Charley Phillips

Personal information
- Full name: Charley Nicola Phillips
- Born: 7 May 2003 (age 23)
- Batting: Right-handed
- Bowling: Right-arm medium
- Role: Bowler

Domestic team information
- 2021–2024: Hertfordshire
- 2025–present: The Blaze
- 2025–present: Trent Rockets

Career statistics
| Competition | WLA | WT20 |
| Matches | 20 | 33 |
| Runs scored | 35 | 33 |
| Batting average | 11.66 | 16.50 |
| 100s/50s | 0/0 | 0/0 |
| Top score | 15 | 11* |
| Balls bowled | 868 | 582 |
| Wickets | 31 | 29 |
| Bowling average | 20.74 | 19.62 |
| 5 wickets in innings | 1 | 0 |
| 10 wickets in match | 0 | 0 |
| Best bowling | 5/49 | 4/10 |
| Catches/stumpings | 3/– | 3/– |
- Source: CricketArchive, 29 July 2026

= Charley Phillips =

English cricketer

Charley Nicola Phillips (born 7 May 2003) is an English cricketer who currently plays for The Blaze and Trent Rockets.

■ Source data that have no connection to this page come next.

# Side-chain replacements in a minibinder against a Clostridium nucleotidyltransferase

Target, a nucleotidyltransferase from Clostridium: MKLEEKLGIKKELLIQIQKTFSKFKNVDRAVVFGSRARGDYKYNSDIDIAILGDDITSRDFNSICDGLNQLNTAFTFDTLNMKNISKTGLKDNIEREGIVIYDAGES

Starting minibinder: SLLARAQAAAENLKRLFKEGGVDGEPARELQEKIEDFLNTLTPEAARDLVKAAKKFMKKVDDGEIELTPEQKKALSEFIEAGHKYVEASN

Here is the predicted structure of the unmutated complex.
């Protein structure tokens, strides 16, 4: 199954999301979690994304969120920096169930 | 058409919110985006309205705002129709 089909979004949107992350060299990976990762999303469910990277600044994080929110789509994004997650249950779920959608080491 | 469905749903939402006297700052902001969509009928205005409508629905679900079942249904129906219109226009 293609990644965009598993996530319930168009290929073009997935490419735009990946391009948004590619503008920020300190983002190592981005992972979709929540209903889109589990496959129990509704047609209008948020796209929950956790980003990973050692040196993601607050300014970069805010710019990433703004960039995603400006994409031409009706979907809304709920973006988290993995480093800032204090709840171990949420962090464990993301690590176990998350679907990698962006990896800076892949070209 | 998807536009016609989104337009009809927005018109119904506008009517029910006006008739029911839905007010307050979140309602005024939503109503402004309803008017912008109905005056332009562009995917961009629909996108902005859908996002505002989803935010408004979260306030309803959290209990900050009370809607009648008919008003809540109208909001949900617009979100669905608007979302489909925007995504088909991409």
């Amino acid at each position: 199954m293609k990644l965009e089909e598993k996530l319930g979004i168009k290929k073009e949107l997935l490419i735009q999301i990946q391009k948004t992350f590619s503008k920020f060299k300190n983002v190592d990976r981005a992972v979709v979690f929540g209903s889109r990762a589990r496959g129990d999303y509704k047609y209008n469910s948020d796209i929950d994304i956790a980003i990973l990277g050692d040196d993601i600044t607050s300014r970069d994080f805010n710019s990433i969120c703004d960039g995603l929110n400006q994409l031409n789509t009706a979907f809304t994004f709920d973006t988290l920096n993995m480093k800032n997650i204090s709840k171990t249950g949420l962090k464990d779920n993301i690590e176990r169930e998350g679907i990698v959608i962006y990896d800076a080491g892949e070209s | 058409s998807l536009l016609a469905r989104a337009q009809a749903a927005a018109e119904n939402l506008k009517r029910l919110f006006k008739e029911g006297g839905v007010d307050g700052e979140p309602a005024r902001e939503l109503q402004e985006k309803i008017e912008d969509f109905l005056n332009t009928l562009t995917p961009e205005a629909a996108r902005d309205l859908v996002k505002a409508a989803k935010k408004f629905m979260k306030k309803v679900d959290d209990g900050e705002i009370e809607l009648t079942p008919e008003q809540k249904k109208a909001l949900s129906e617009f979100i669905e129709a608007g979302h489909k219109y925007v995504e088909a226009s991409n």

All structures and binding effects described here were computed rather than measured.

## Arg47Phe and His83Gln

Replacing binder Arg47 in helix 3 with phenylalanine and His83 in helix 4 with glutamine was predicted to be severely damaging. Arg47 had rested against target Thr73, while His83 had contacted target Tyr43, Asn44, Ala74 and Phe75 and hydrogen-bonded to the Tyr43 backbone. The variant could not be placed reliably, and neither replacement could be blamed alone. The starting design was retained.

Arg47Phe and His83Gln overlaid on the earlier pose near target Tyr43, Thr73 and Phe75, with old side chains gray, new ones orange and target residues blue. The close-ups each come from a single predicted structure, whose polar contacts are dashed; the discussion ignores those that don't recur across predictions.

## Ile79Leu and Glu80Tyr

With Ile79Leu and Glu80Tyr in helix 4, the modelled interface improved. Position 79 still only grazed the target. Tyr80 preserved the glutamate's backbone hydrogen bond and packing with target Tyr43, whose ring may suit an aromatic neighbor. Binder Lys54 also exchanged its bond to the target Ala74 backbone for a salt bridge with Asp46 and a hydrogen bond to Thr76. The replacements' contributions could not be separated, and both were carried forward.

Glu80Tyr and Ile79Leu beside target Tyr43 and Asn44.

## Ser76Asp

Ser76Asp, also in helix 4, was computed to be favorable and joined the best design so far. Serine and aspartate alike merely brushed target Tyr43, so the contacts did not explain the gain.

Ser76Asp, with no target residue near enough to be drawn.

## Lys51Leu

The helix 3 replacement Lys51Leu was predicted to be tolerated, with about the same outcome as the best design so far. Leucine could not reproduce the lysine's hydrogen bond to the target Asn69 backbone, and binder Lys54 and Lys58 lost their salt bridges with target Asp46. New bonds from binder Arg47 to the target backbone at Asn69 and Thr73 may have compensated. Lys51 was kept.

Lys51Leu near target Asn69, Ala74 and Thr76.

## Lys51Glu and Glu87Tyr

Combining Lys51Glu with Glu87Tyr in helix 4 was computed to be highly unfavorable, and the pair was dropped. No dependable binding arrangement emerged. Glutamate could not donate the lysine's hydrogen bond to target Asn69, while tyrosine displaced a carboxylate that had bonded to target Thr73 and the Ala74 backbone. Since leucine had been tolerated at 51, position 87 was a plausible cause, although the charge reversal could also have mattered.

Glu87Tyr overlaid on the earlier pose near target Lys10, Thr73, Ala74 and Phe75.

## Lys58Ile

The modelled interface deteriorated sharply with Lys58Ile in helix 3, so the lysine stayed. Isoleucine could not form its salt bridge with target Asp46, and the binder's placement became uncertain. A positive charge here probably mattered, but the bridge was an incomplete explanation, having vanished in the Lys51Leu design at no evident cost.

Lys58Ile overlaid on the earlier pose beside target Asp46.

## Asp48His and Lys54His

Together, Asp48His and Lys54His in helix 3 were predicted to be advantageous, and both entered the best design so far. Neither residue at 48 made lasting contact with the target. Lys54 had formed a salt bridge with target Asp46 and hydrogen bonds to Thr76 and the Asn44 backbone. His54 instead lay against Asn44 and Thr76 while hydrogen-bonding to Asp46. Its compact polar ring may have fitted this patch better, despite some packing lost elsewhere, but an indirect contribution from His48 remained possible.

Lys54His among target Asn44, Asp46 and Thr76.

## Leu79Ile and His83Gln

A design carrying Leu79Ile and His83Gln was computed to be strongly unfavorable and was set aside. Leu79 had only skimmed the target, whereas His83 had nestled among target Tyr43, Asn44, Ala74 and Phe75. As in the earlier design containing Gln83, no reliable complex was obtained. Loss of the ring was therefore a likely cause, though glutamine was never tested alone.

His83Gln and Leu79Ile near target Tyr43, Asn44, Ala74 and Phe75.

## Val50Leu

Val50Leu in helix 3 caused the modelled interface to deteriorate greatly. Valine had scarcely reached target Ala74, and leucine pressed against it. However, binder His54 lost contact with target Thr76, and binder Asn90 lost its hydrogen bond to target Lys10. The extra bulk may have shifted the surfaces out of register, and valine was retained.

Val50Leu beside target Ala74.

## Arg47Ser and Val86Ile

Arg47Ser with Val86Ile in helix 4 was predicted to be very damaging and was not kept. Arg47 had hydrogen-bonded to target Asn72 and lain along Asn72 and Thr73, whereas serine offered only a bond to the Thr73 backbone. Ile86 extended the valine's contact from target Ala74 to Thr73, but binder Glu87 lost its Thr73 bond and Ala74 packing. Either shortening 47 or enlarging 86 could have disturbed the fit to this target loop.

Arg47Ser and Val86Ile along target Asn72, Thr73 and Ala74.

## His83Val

She plays as a right-handed batter and right-arm medium bowler.

==Domestic career==
Phillips made her county debut in 2021, for Hertfordshire against Norfolk, taking 3/17 from four overs. She played six matches for the side in the 2022 Women's Twenty20 Cup, taking four wickets. In the 2023 Women's Twenty20 Cup she made a further four appearances, and in the 2024 Women's Twenty20 Cup seven appearances, taking a single wicket in 2023, and four wickets in 2024. She made a single appearance in the 2024 ECB Women's County One-Day, taking three wickets.

Phillips was first named in the Sunrisers academy in 2021. She was promoted to the full squad ahead of 2024, but did not make an appearance for the side, joining The Blaze on loan in September ahead of signing permanently in 2025.

Phillips debuted for The Blaze in the 2025 Women's One-Day Cup, taking three wickets across the competition, before taking five wickets in the 2025 Women's T20 Blast. She was named as a 'Wildcard player' for the 2025 The Hundred season, being named in the Trent Rockets squad. In 2026 she took 22 wickets in the 2026 Women's One-Day Cup and two wickets in the 2026 Women's T20 Blast. She was again signed by the Trent Rockets for the 2026 The Hundred season, being signed in the auction.

==International career==
In June 2026, she debuted for England A against India A.